Punjab needs to work cooperatively with India and Pakistan to better industrialize and develop its economy, and new transportation routes for example can facilitate the moving of new goods and people to new markets.

There are a number of other major issues. For example, Punjab has been partitioned many times and does not even have its own state capital or high court. These issues need to be resolved as a state capital and court system are part of the necessary institutional development of a final political arrangement with India.

But why should India negotiate with Punjab? The central government has not shown a major interest in decentralization or a renewed federalism. Well, times have changed. India even has a Sikh prime minister now. It's in Punjab's and India's mutual interest for social development and political peace to move forward.

Furthermore, Jawaharlal Nehru and Mohandas Gandhi both promised Sikhs a degree of self-determination and sovereignty. It's time for India to live up to its promises. In 1930, Nehru stated that "the brave Sikhs of Punjab are entitled to special considerations. I see nothing wrong in an area set up in the north of India wherein, the Sikhs can also experience the glow of freedom."

It is also important to note that both historically and legally that the leaders of Punjab never surrendered their territory to the British or India, to my knowledge. At partition the British simply handed over Punjab to India. Punjab at one time was a separate country prior to British colonial rule under Maharaja Ranjit Singh. Punjab is unceded territory, and the citizens of Punjab have a rightful claim for a final settlement agreement with the government of India.
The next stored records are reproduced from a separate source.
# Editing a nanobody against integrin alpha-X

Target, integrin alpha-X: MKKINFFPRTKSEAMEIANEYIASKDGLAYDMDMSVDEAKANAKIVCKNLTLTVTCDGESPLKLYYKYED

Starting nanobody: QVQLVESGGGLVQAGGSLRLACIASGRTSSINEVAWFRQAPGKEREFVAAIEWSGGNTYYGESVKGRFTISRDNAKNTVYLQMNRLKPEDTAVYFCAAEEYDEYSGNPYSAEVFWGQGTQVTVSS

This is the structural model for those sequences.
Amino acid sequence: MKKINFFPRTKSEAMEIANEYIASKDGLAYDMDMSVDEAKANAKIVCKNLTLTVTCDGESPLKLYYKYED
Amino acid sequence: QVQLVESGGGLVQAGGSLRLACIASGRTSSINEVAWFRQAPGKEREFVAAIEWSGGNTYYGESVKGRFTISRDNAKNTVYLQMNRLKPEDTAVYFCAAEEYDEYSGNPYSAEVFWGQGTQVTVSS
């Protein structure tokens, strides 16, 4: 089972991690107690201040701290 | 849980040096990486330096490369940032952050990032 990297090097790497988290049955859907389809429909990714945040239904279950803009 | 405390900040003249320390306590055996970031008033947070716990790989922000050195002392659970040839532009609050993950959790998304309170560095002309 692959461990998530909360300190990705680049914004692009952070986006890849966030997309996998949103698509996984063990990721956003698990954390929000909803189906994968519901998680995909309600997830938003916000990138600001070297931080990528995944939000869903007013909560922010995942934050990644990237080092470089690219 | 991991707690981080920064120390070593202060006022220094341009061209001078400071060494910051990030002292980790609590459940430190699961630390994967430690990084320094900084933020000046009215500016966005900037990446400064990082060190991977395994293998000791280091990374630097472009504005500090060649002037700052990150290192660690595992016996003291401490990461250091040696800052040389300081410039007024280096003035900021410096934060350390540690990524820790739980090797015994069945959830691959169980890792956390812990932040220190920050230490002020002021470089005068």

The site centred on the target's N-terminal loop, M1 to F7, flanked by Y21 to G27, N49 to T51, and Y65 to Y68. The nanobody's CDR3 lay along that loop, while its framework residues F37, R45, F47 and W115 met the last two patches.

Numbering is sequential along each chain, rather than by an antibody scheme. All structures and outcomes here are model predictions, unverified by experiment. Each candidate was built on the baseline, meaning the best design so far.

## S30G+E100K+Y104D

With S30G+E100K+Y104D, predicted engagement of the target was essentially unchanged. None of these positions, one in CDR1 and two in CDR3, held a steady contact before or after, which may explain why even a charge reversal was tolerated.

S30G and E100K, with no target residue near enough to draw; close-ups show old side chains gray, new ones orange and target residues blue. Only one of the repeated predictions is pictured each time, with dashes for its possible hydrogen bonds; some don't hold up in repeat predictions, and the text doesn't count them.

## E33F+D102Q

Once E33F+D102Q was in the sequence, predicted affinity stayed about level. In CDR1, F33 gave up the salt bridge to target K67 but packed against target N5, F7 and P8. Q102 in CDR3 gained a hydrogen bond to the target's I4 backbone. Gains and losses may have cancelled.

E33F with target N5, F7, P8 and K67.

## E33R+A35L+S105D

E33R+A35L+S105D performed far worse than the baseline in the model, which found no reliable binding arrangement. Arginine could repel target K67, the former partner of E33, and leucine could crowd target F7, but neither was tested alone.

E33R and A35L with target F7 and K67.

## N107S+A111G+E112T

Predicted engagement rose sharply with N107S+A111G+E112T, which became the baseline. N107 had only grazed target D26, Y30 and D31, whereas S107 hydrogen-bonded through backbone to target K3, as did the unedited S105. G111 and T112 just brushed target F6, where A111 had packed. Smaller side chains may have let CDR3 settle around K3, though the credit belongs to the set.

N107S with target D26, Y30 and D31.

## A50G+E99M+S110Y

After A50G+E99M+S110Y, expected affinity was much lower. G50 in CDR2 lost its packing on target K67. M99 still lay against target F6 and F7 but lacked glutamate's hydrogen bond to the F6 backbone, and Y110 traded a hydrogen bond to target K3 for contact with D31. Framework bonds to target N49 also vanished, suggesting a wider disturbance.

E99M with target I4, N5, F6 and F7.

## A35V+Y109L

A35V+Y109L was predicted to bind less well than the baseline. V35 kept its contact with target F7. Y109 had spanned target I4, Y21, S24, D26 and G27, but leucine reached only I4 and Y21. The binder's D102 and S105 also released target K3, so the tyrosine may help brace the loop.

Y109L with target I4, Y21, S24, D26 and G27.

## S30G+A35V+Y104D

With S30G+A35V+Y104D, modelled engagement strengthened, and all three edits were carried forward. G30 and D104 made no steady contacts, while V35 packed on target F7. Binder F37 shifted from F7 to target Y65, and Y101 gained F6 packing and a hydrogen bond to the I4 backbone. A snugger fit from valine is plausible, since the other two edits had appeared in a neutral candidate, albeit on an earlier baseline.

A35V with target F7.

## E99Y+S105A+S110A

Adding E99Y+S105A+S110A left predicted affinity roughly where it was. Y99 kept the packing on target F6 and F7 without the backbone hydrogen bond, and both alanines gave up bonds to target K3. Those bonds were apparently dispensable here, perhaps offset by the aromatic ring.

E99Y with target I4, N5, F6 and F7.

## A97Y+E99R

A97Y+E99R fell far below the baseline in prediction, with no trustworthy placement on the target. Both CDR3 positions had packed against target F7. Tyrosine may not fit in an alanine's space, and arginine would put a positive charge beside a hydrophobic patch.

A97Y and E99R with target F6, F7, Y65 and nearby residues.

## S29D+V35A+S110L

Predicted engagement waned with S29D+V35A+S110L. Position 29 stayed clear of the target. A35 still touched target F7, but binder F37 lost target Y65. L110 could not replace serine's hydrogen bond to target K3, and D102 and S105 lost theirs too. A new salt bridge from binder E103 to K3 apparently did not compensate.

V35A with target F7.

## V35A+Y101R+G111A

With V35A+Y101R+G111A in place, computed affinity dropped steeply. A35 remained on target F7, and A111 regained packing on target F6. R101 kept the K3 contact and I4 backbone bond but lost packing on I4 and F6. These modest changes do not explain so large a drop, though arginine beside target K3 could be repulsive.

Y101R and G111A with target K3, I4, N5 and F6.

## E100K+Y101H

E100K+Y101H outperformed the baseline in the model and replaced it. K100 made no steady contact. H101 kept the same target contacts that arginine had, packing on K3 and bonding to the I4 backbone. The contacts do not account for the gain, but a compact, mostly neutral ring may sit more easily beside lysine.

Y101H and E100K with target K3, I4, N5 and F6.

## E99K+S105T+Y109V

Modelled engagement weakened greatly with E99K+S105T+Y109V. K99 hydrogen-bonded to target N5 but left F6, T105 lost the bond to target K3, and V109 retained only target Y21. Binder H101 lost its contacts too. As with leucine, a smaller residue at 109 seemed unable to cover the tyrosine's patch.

An agreement of this sort will only provide political stability in the region and settle historical wrongs.

However, renewed federalism for Punjab within India will have a huge practical and psychological benefit as well. The people of Punjab will feel more safe and secure in the development and protection of their land, culture, language, religion, religious shrines, and people. There is an important national healing that has to occur between the Sikhs and Punjabis and the rest of the citizens of India.

Giving each other the freedom and flexibility to develop each other's land, people, and society and live in harmony with each other cooperatively as part of a unified country would be one big step forward toward a final reconciliation.